Einzigartiger “Triumphbogen Gothaer Münzen” gefeiert am 13.Oktober 2012

Katalog zur Ausstellung "Gothas Gold"
 
(Nächstes Bild die dazugehörige Beschreibung)
Gotha: Schloss Friedenstein | (mit Video)
Die Eröffnung der Ausstellung auf Schloss Friedenstein „Gothas Gold“ am gestrigen Samstag war wie ein Paukenschlag. Immerhin wurde vor 300 Jahren von Herzog Friedrich II. das berühmte Arnstädter Münzkabinett des Grafen Anton Günter von Schwarzburg-Arnstadt mit fast 19.000 Objekten erworben.
Als Reparationsleistung an die Sowjetunion sowie durch die sichernde Mitnahme der Amerikaner bei Kriegsende wurde die Gothaer Münzsammlung auseinandergebracht. Nun ist sie wieder zusammengeführt. Entscheidend war in jüngster Vergangenheit der Rückkauf von 16.000 Münzen.

Heute umfasstdie Gothaer Münzsammlung annähernd 150.000 Münzen, Medaillen und numismatische Objekte und damit europäisches Niveau.

Im Festsaal des Schlosses fand die Eröffnungsfeier statt. Durch Harfenklänge umrahmt begrüßte der Dr. Martin Eberle (Direktor der Stiftung Schloss Friedenstein Gotha) alle Gekommenen und betonte nachdrücklich die Bedeutung der Zusammenführung der Münzen des Gothaer Kabinetts, wodurch Gotha zu einem der führenden / bedeutenden Münzzentren wurde.
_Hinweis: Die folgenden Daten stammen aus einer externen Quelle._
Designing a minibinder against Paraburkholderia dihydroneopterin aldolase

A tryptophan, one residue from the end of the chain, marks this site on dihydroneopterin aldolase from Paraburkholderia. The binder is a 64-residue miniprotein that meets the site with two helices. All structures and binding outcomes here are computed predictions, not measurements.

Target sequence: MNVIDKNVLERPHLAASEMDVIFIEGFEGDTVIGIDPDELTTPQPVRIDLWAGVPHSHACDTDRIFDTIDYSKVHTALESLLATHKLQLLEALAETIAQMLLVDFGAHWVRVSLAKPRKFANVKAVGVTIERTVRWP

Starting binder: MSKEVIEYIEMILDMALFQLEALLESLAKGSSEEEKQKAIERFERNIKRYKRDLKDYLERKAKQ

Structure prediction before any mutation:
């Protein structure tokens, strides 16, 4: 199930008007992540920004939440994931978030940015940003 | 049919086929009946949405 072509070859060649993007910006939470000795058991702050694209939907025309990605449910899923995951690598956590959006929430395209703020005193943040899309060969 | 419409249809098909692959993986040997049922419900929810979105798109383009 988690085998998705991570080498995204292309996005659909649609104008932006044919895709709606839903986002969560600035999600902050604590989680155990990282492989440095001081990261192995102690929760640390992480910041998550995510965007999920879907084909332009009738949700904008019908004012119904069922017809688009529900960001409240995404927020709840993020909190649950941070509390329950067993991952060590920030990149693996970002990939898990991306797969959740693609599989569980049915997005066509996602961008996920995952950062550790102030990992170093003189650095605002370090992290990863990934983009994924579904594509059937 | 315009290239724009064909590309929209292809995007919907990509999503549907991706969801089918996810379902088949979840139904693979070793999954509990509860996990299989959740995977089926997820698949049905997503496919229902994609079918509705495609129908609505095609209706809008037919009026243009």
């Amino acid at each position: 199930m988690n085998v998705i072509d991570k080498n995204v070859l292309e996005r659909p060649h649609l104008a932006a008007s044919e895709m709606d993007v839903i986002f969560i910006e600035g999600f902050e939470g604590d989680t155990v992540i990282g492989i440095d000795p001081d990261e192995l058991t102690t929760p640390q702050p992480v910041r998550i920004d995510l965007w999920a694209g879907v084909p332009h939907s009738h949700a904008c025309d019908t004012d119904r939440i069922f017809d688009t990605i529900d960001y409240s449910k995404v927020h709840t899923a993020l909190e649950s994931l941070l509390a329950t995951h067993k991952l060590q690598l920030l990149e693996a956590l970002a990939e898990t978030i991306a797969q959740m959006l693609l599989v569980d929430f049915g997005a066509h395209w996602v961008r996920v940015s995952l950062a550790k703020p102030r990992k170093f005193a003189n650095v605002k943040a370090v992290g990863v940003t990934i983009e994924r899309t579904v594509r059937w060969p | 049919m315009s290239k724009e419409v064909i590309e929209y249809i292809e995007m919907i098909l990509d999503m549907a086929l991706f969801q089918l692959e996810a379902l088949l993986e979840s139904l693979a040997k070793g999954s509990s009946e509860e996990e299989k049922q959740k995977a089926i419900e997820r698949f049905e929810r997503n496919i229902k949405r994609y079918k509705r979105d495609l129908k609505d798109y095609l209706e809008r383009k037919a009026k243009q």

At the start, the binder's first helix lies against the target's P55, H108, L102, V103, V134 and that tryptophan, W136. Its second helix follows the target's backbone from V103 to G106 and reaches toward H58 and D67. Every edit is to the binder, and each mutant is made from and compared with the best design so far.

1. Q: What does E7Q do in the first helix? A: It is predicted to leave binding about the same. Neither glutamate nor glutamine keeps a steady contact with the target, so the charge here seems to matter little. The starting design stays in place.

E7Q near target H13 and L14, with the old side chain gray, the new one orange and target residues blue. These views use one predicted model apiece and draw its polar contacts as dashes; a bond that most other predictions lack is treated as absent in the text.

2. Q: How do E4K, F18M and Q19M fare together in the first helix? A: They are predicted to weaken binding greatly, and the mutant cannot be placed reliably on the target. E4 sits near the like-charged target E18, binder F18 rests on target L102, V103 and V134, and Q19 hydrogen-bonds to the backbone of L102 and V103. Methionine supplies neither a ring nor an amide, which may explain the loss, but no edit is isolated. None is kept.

Alle erschienenen Gäste und am Gelingen der entstandenen Ausstellung Beteiligten erhielten von Herzen seinen größten Dank und hohe Anerkennung ihres persönlichen Anteils.

Die Bedeutung des nunmehrigen Münzschatzes auf Schloss Friedenstein wurde auch von der Vertreterin des kurzfristig abgesagten Thüringer Ministers Christoph Matschie unterstrichen und hervorgehoben, dass sich das Land stets dessen bewusst und aktiv an der Verwirklichung der Zusammenführung Gothaer Münzen interessiert gewesen sei.

Seitens der Kulturstiftung der Länder äußerte sich entsprechend deren stellvertretender Generalsekretär Dr. Martin Hoernes.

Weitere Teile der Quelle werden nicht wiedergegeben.